━━━ Records shown ━━━
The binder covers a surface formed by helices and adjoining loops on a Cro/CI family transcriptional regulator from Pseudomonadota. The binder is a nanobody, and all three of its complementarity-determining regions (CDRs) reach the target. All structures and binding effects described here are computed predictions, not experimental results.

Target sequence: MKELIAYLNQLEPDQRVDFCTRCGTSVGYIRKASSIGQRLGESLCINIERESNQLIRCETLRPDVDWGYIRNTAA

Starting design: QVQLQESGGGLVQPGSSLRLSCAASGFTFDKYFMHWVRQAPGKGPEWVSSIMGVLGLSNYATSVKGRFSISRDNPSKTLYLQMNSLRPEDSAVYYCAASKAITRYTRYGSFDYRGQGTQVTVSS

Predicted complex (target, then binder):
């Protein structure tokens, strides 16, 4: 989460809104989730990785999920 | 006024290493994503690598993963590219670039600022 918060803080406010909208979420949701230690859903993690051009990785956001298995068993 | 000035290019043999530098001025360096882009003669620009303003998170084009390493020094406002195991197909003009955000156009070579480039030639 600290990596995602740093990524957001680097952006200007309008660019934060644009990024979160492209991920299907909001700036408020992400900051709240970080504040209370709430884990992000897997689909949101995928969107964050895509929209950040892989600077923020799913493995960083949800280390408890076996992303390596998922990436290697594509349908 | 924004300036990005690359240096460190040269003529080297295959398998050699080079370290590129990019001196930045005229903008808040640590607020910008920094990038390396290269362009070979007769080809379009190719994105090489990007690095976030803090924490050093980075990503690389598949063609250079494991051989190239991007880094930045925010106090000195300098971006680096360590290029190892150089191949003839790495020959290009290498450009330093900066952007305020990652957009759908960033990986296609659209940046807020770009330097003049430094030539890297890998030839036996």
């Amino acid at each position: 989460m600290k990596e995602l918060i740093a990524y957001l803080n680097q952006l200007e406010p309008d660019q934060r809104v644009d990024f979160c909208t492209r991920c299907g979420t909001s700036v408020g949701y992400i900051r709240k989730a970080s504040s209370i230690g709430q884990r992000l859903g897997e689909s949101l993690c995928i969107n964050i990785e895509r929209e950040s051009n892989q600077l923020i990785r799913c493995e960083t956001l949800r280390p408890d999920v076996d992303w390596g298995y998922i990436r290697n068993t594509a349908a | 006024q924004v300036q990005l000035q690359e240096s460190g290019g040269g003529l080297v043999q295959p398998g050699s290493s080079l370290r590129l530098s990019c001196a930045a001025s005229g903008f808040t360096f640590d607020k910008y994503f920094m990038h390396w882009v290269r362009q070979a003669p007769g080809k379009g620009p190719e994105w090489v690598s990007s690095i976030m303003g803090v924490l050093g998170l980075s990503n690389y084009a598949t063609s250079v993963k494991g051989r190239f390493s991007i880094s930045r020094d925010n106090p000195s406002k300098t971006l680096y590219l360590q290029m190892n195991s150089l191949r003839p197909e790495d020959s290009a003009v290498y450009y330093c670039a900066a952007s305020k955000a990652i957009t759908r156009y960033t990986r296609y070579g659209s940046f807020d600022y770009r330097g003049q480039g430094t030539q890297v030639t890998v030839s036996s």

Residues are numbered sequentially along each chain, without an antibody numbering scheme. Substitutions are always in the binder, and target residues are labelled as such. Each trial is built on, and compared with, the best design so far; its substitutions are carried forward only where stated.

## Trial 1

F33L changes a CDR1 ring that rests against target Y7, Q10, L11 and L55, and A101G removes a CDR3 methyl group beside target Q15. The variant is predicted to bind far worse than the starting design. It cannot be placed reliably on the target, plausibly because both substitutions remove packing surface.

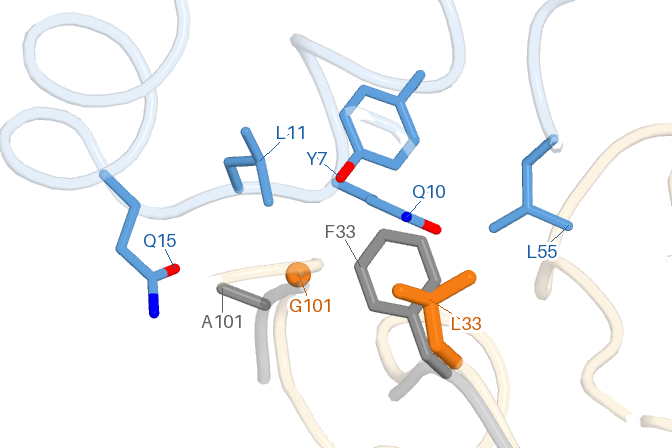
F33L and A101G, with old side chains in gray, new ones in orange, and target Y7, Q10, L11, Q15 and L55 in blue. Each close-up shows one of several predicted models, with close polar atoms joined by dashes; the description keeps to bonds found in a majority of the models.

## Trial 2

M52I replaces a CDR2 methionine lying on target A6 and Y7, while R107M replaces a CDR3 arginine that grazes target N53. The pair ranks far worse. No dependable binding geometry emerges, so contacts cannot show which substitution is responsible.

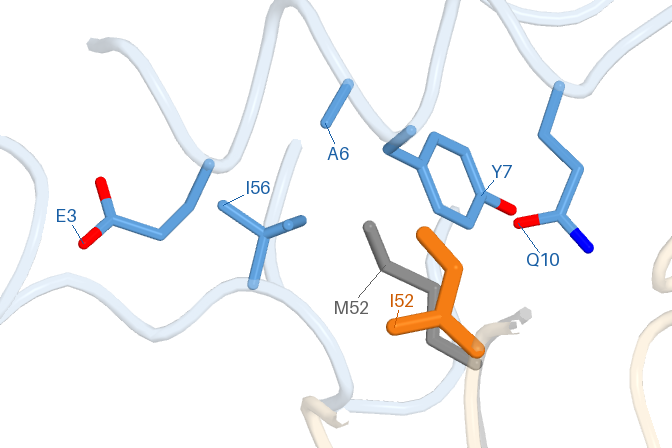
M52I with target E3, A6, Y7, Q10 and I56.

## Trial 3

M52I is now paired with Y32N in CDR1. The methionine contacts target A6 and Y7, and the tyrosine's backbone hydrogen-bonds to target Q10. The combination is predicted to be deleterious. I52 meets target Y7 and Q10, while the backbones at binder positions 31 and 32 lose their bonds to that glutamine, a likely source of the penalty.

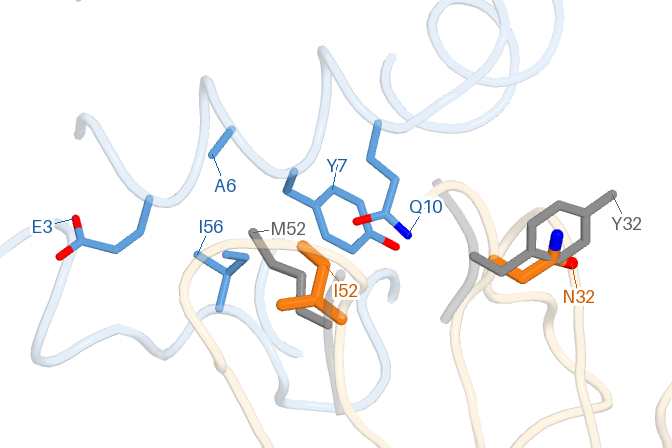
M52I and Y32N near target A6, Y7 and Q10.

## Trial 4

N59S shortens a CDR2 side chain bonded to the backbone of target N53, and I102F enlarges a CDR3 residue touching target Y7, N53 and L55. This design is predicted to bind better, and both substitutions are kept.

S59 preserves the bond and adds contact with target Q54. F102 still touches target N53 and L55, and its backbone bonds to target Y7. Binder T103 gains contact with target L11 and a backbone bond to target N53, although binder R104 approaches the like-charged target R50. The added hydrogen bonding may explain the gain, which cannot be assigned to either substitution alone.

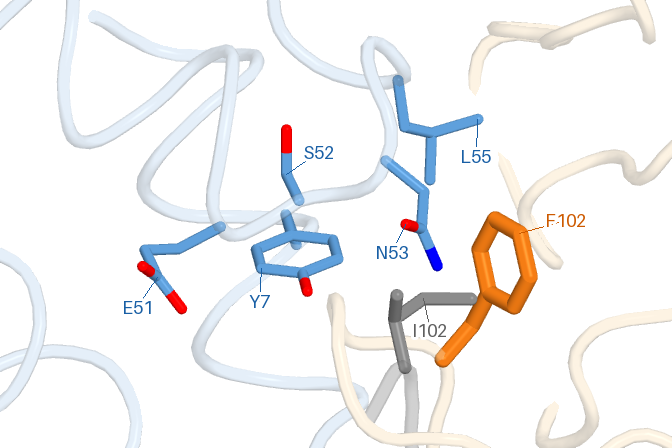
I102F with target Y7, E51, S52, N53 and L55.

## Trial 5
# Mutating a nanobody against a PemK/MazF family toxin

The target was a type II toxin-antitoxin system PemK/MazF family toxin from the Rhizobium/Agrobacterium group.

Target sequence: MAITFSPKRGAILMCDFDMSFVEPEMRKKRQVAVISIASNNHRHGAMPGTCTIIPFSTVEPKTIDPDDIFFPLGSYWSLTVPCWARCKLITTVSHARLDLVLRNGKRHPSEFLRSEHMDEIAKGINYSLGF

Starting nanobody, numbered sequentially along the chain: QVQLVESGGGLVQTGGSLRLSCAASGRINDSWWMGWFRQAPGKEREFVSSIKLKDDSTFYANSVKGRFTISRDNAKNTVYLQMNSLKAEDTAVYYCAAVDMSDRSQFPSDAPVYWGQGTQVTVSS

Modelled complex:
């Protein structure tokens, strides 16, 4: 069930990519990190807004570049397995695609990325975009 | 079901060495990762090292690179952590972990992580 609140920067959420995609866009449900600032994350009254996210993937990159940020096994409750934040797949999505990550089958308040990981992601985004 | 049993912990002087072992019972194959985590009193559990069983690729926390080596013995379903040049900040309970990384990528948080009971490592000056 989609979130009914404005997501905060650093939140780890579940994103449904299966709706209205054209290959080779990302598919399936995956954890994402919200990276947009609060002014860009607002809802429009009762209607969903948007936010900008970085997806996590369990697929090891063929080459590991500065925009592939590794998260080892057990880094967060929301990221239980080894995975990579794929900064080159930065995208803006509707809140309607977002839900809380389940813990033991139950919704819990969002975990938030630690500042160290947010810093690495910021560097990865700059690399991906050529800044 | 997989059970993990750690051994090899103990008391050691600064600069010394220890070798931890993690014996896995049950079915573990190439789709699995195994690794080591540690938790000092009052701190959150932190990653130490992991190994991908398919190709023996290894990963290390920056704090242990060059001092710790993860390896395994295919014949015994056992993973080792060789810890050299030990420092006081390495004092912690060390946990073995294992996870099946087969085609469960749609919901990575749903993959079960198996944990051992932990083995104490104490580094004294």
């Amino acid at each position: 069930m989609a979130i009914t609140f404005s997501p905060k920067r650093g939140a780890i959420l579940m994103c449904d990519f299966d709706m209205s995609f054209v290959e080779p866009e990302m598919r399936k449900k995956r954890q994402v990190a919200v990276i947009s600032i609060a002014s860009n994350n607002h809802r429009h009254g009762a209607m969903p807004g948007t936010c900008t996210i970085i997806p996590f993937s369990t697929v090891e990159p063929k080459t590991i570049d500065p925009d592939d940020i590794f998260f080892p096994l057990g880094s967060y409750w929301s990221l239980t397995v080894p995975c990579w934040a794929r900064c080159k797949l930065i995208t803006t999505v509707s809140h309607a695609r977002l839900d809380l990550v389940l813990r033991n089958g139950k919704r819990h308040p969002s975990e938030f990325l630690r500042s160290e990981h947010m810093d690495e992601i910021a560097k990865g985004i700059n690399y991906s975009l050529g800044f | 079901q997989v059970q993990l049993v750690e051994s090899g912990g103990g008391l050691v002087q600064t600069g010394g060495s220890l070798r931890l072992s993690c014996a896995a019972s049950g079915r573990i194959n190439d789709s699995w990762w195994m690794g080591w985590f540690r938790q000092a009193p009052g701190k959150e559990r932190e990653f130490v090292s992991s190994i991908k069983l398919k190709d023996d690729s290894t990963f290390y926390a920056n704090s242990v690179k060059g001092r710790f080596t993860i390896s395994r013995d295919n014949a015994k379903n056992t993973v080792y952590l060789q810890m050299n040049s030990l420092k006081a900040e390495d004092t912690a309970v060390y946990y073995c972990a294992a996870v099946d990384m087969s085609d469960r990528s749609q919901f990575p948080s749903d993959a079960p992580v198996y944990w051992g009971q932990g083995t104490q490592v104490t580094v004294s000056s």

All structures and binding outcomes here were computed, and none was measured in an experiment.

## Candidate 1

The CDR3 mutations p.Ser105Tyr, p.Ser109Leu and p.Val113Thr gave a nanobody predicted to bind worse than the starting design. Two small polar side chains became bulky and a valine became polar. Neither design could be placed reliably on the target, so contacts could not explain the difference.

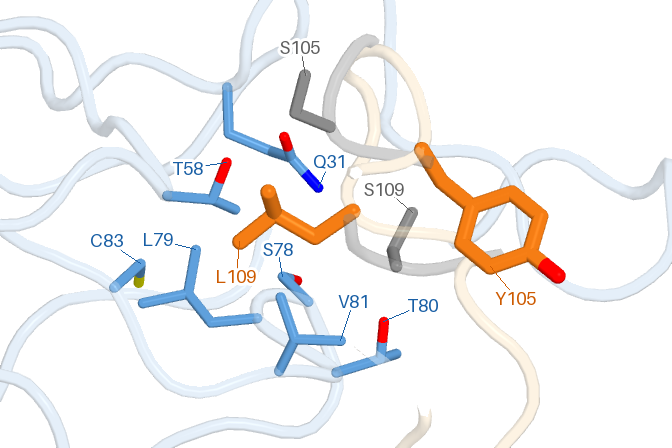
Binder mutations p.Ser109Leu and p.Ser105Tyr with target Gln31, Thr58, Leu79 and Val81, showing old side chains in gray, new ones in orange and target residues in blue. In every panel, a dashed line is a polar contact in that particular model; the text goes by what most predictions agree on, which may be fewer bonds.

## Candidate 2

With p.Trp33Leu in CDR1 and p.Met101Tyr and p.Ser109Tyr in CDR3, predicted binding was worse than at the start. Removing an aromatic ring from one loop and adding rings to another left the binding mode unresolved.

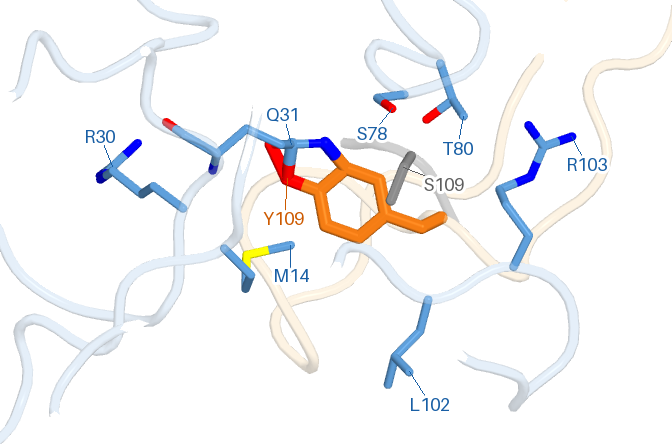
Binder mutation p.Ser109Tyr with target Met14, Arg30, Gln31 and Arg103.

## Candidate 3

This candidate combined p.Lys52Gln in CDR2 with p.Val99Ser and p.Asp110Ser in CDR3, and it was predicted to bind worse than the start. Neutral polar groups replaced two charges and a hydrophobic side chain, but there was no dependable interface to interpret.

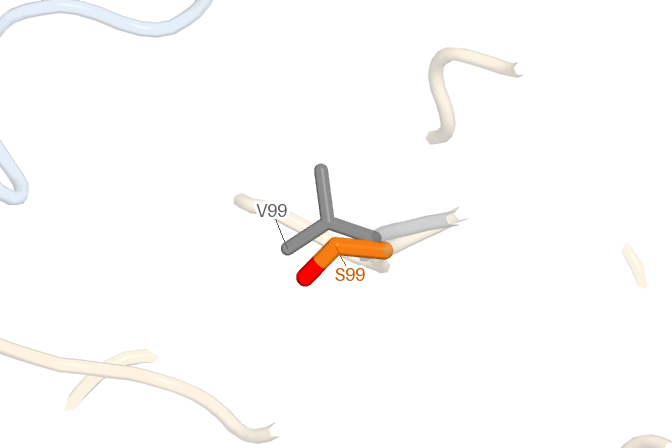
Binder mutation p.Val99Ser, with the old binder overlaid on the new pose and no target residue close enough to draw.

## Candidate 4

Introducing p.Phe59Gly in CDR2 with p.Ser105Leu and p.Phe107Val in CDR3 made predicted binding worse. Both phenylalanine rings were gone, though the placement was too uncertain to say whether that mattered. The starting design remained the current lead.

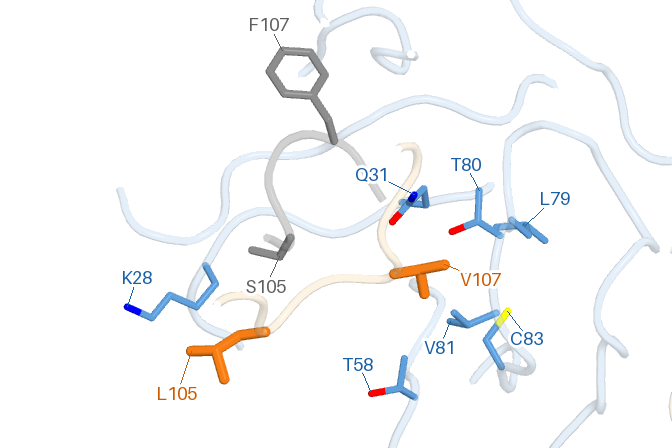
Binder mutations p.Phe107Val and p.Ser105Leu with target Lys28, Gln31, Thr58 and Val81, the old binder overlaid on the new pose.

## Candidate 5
━━━
## Exercise aim
Print, please, exactly the lines from the one holding "Introducing p.Phe59Gly in" through the final line of the data, both included, while leaving out each picture.

## Finished task
Introducing p.Phe59Gly in CDR2 with p.Ser105Leu and p.Phe107Val in CDR3 made predicted binding worse. Both phenylalanine rings were gone, though the placement was too uncertain to say whether that mattered. The starting design remained the current lead.

Binder mutations p.Phe107Val and p.Ser105Leu with target Lys28, Gln31, Thr58 and Val81, the old binder overlaid on the new pose.

## Candidate 5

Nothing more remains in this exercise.